Patty, a hair stylist and the mother of a daughter who is a young adult, continues to work as long as possible. She talks openly with her daughter about the prognosis. Amanda, a self-described ‘spicy’ Mormon and the mother of three young children, constantly wonders about how open she should be in communicating with her children about her feelings. We see Amanda, who has survived the disease the longest among the individuals featured in the film, clipping obituaries of those who have died from cancer. Upfront and resilient, she has written her own obituary and has planned her funeral but she also continues with the routine of being a mother who runs the household. This includes driving lessons with her teenage son.
The connecting point, of course, is the group that Gauchay leads and which creates a unique sense of sisterhood among the patients, including the four women. “Gauchay is a fascinating social worker to observe,” Mackenzie says in an interview with The Utah Review. “She knows how to remove the fear of talking about end-of-life issues.”
When Gauchay and Dr. Saundra Buys, the oncologist for the breast cancer team, organized the group, no one signed up to participate. They tried a more direct, personal approach and the group soon became precisely the communication outlet the patients found most useful. Gauchay has impressive natural communication instincts. She explains that she meets these women, who have had extraordinary and fulfilling experiences throughout their lives, for the first time near the end of their days when they are experiencing the most adverse conditions and are at their weakest and most vulnerable. As Lisa, one of the patients featured, says, cancer has brought out the best and worst in herself.
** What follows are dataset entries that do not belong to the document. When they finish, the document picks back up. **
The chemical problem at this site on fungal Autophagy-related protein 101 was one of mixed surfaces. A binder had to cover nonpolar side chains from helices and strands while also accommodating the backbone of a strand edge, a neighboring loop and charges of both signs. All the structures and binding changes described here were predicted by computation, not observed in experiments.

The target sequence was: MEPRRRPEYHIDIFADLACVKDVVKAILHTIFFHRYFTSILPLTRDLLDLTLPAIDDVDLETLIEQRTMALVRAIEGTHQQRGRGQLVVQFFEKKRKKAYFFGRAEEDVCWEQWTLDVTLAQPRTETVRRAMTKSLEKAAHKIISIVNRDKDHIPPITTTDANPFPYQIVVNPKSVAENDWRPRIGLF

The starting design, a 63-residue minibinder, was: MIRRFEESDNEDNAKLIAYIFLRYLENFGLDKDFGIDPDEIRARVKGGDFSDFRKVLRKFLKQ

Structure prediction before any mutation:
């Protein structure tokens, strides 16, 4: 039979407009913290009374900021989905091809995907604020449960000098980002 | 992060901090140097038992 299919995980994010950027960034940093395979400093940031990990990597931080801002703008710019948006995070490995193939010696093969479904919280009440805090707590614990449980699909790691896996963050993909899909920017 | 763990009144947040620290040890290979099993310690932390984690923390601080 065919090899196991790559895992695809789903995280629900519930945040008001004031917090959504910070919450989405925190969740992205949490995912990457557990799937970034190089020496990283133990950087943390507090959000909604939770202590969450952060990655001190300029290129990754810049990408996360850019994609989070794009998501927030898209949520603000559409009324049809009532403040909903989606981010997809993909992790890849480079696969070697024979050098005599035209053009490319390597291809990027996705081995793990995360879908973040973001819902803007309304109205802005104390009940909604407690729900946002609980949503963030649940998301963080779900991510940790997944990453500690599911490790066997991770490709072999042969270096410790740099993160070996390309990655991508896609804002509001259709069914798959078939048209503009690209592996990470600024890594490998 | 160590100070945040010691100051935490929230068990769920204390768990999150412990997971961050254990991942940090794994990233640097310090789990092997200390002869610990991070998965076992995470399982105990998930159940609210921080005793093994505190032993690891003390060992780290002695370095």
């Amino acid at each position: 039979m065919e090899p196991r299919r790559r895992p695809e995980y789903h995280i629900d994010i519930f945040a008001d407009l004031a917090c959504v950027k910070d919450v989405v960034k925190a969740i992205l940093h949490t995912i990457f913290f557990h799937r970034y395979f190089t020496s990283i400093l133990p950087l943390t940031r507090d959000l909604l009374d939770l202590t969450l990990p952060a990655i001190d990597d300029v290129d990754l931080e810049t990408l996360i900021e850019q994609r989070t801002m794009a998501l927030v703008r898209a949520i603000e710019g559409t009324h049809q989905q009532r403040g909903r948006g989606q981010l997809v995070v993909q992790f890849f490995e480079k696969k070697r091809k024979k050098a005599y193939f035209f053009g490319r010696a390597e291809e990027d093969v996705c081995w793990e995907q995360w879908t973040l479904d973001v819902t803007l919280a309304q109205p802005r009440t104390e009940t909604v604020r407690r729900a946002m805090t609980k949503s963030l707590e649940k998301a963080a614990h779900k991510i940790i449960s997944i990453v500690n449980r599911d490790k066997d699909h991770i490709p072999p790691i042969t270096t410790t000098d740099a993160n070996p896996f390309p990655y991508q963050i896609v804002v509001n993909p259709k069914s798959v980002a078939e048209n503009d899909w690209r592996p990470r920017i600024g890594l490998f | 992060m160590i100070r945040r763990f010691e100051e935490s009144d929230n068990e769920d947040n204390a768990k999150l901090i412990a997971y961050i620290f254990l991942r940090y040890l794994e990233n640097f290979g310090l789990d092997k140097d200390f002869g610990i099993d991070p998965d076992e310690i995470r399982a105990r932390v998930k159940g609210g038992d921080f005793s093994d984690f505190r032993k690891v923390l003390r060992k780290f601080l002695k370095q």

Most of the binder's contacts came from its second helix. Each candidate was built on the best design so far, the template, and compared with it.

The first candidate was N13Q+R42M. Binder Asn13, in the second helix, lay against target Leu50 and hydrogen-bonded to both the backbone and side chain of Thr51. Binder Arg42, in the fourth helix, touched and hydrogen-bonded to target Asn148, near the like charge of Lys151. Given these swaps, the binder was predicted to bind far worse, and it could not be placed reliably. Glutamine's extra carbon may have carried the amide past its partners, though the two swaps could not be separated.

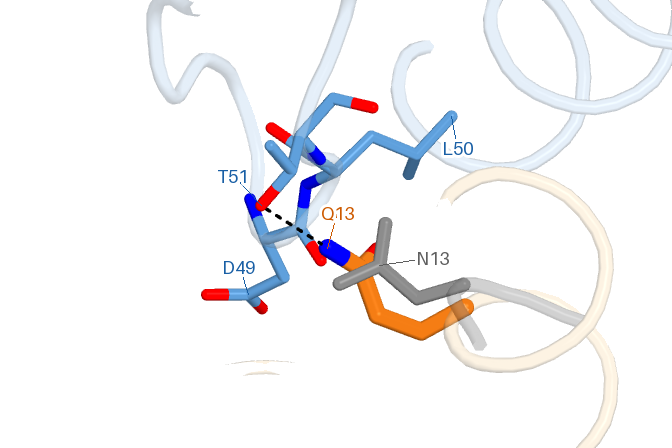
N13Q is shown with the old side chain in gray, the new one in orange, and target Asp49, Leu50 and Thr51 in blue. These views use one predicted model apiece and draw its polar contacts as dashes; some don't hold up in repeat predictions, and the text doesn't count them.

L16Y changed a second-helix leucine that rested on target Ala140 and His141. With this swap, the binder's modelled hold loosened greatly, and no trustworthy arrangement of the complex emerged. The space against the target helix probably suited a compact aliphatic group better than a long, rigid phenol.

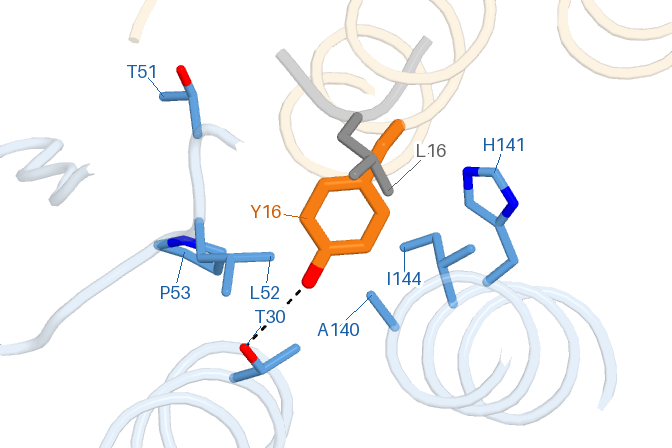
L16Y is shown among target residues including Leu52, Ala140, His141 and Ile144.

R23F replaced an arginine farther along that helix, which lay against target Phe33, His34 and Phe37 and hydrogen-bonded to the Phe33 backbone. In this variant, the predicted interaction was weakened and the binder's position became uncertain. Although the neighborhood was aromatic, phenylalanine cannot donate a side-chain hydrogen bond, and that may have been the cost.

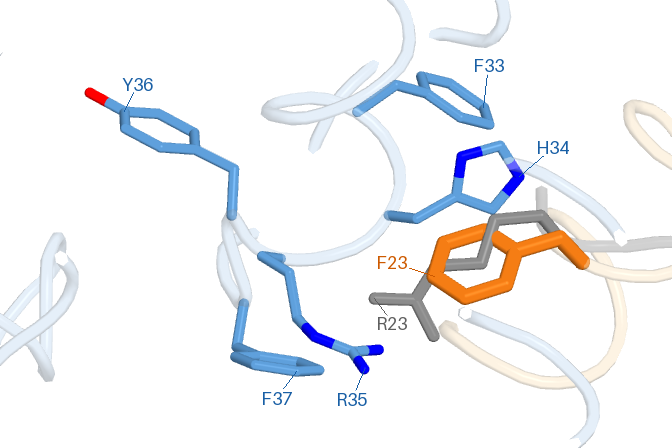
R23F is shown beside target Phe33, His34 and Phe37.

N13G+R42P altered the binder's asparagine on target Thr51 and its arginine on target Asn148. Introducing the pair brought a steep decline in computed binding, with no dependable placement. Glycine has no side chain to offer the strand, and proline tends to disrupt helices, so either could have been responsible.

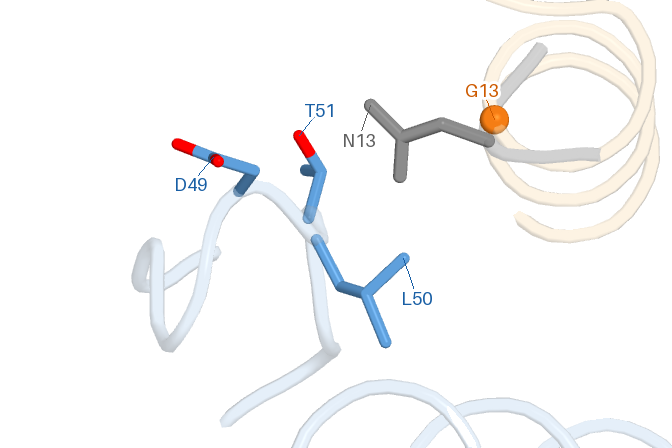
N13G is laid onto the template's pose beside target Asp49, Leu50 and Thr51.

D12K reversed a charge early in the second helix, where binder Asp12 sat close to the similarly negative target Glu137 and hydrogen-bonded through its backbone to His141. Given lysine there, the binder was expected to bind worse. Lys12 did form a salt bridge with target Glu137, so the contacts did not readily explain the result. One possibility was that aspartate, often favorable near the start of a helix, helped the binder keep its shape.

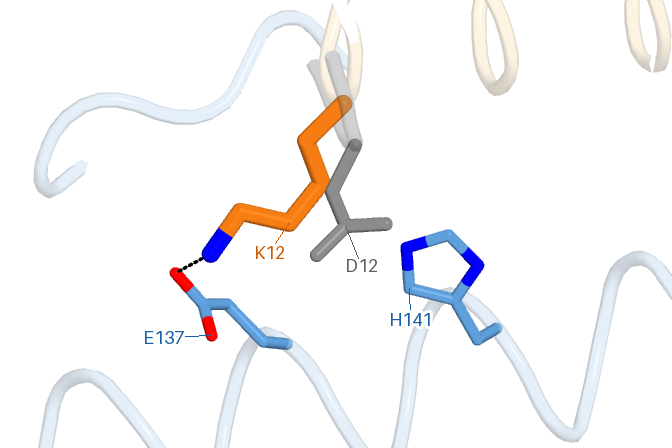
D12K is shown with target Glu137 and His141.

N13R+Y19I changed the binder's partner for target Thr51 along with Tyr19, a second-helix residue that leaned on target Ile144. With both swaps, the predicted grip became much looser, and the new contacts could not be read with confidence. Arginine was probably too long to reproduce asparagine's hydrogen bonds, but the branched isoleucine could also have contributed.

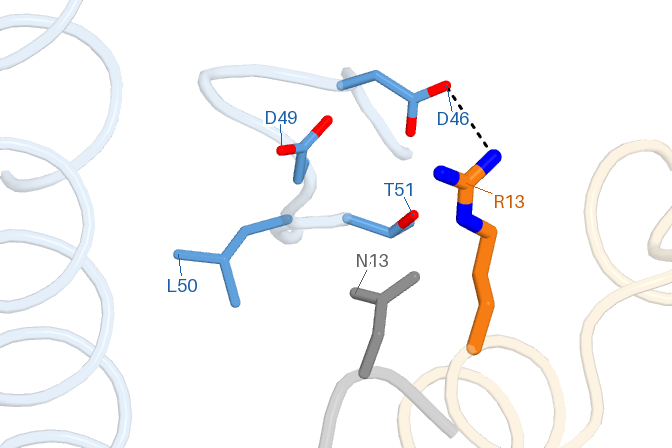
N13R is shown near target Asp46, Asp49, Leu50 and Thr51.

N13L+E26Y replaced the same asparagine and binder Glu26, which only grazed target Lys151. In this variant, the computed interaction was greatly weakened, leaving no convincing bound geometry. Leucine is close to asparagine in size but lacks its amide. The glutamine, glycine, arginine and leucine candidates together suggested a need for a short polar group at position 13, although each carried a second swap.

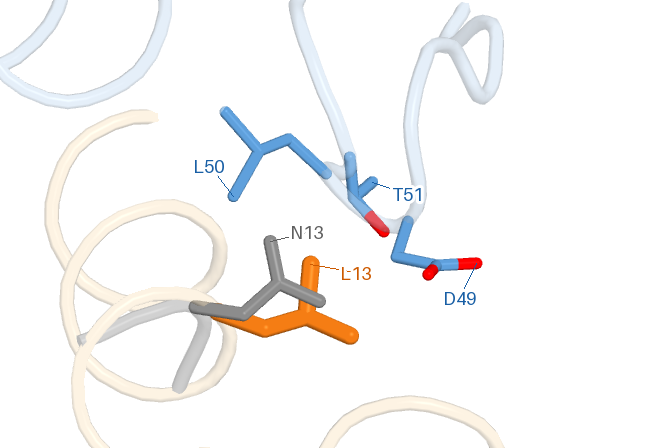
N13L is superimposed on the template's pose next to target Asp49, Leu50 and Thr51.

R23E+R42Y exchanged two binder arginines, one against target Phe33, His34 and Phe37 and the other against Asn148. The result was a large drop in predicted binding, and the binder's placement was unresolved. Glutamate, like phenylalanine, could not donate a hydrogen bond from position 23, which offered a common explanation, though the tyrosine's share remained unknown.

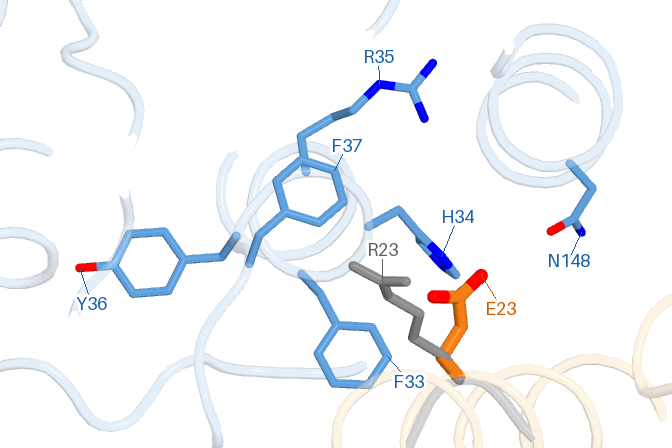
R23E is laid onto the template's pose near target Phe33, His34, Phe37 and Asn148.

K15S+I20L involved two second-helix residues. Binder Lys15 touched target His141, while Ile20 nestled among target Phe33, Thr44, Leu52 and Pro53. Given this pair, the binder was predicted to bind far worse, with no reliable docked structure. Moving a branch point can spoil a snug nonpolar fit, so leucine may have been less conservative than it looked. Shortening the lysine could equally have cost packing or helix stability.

The determined sense of ownership the women take in the group is undeniable. Lisa, whom we see becoming frail and gaunt progressively throughout the film, attends a session just five days before her death. Patty shares the news that she has decided to go into hospice. Gauchay guides the women through an unexpectedly empowering phase that gives them the meaningful outlet of confronting the social alienation – “the narrowing” of the world and their interests, as described in the film – that gradually distances cancer patients from their loved ones who are as anxious as they are well intentioned.
While it is not the world premiere, the Utah Film Center screening will be the first opportunity for families and friends of the women featured in the documentary to see it. The film premiered recently at Doc Utah International Film Festival. It also has been accepted for the Heartland International Film Festival, which opens next week in Indianapolis.
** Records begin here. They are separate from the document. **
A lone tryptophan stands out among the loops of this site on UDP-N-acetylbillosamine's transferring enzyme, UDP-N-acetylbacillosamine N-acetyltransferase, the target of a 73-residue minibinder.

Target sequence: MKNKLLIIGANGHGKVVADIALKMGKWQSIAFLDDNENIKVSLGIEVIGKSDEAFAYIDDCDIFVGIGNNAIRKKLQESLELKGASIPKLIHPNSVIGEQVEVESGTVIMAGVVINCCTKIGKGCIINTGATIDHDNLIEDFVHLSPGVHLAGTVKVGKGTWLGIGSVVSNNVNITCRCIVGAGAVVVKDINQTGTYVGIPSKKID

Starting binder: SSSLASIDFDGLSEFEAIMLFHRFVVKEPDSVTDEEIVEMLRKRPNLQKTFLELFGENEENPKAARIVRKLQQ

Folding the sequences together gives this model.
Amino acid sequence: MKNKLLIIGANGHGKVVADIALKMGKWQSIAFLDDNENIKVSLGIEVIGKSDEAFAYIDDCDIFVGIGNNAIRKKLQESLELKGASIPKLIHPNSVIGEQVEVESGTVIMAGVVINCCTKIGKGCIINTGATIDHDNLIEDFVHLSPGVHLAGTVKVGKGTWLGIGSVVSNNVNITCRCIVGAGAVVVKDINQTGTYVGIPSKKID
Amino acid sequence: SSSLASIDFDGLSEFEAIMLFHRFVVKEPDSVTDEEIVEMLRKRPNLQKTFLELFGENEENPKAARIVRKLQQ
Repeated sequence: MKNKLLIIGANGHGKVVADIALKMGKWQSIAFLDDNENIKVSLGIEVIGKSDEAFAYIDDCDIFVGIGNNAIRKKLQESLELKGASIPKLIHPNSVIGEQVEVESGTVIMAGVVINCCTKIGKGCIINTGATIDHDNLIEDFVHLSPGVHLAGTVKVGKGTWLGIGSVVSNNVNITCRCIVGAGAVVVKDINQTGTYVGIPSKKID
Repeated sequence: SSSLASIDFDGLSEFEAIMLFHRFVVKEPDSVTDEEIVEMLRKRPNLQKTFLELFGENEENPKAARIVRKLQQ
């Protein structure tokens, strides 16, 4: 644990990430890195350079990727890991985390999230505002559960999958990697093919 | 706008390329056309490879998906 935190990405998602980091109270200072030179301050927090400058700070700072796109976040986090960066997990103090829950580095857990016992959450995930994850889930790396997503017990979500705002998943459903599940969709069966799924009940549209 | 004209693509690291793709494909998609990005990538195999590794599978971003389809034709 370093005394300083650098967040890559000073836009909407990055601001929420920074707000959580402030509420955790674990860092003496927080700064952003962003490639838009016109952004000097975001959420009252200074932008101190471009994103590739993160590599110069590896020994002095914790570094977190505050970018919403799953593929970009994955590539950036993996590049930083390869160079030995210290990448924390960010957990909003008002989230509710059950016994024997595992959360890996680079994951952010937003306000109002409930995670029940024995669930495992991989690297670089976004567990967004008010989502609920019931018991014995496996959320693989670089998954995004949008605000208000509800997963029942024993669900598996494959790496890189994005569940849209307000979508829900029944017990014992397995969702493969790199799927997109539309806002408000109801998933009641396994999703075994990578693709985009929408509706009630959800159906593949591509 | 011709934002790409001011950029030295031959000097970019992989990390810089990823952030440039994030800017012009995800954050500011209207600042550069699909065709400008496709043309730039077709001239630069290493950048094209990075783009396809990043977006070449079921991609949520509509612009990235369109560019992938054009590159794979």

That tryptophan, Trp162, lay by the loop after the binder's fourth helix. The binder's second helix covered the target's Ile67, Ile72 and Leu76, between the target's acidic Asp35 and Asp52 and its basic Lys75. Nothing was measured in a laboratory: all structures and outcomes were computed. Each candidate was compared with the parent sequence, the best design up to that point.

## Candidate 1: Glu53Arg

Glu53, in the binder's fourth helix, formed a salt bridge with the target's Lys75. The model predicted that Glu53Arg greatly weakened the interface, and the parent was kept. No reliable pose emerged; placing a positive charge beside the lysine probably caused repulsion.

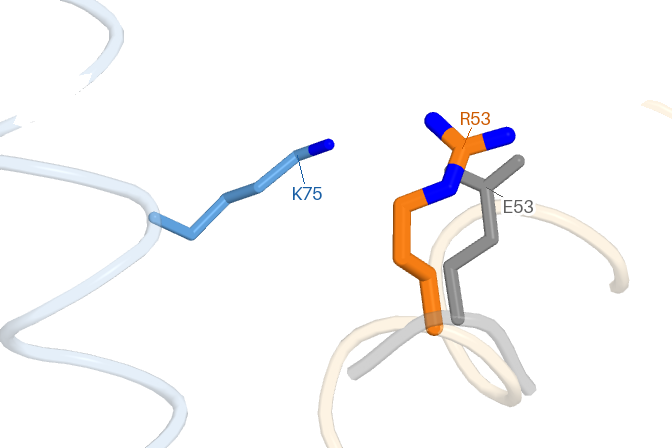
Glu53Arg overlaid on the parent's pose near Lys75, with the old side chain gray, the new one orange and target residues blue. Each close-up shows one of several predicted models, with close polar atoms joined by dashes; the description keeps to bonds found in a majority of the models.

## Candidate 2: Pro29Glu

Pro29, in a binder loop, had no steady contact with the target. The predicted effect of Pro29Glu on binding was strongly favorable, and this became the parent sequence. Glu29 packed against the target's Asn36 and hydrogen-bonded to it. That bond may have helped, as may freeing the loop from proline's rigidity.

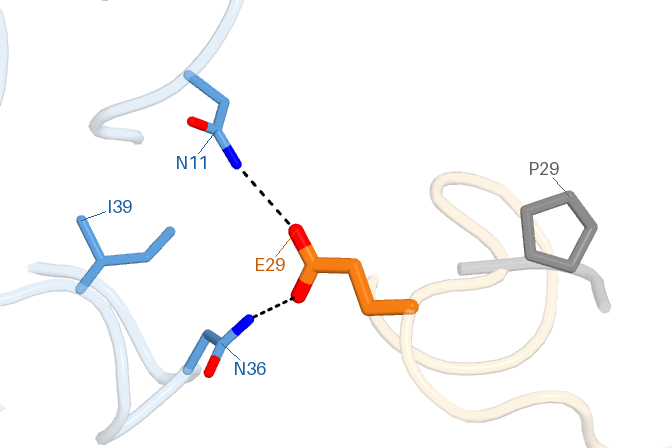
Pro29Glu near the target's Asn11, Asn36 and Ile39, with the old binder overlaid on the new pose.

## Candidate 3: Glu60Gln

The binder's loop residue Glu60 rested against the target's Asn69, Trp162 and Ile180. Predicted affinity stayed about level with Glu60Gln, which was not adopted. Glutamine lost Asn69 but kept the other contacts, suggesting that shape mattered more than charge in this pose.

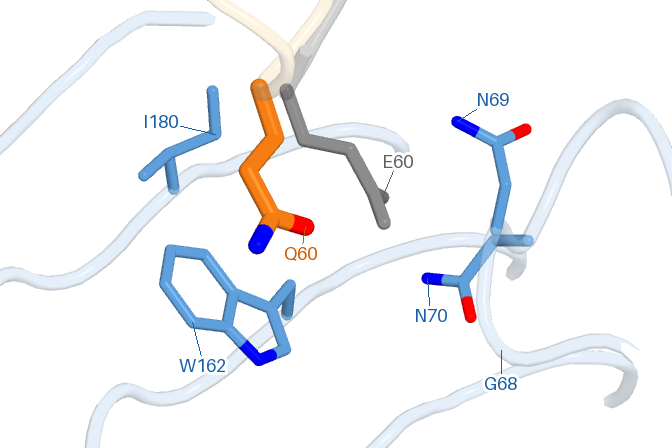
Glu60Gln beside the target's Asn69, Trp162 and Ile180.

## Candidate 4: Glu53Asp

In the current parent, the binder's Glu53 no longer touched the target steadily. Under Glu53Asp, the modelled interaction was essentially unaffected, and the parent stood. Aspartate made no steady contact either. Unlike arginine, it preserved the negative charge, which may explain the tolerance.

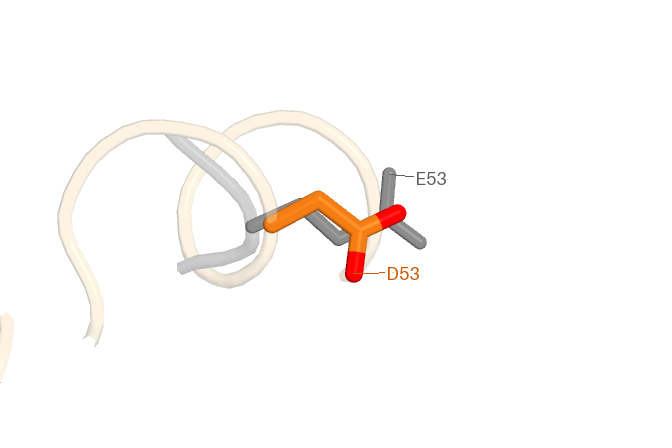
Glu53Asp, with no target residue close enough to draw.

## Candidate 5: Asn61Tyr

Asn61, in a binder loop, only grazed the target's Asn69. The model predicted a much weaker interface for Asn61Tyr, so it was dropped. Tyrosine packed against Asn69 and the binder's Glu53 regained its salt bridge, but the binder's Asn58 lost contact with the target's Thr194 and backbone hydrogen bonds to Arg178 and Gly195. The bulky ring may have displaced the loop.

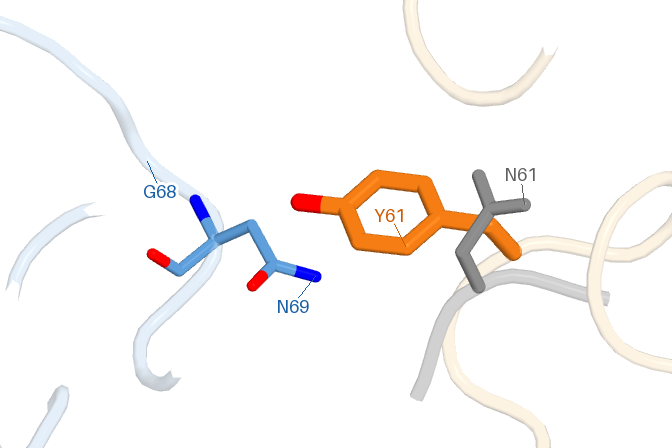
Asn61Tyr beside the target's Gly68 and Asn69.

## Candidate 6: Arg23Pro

The film is a strong statement about knowing how to communicate sincerely with terminally ill patients not just for the sake of families but also for physicians, oncologists and other members of a patient’s healthcare team. Mackenzie recalls what Barb, who had a distinguished career as a physician and researcher, says about being a Stage IV cancer patient: “we are the failures of medicine.” When the rough cut of the film was ready, Dr. Buys encouraged all of her fellow oncologists on rotation to make time to view the documentary. Indeed, the film should be a valuable resource in any medical ethics or communications course.
Joining Mackenzie on the creative team were producers Scott Thornton, who edited the film, and Marissa Lila. Music was scored by Nami Melumad. Sabi Lowder is education and outreach coordinator. As customary with Mackenzie’s films, a discussion guide has been created to augment the film. The production crew includes familiar names, such as independent Utah-based filmmaker Torben Bernhard.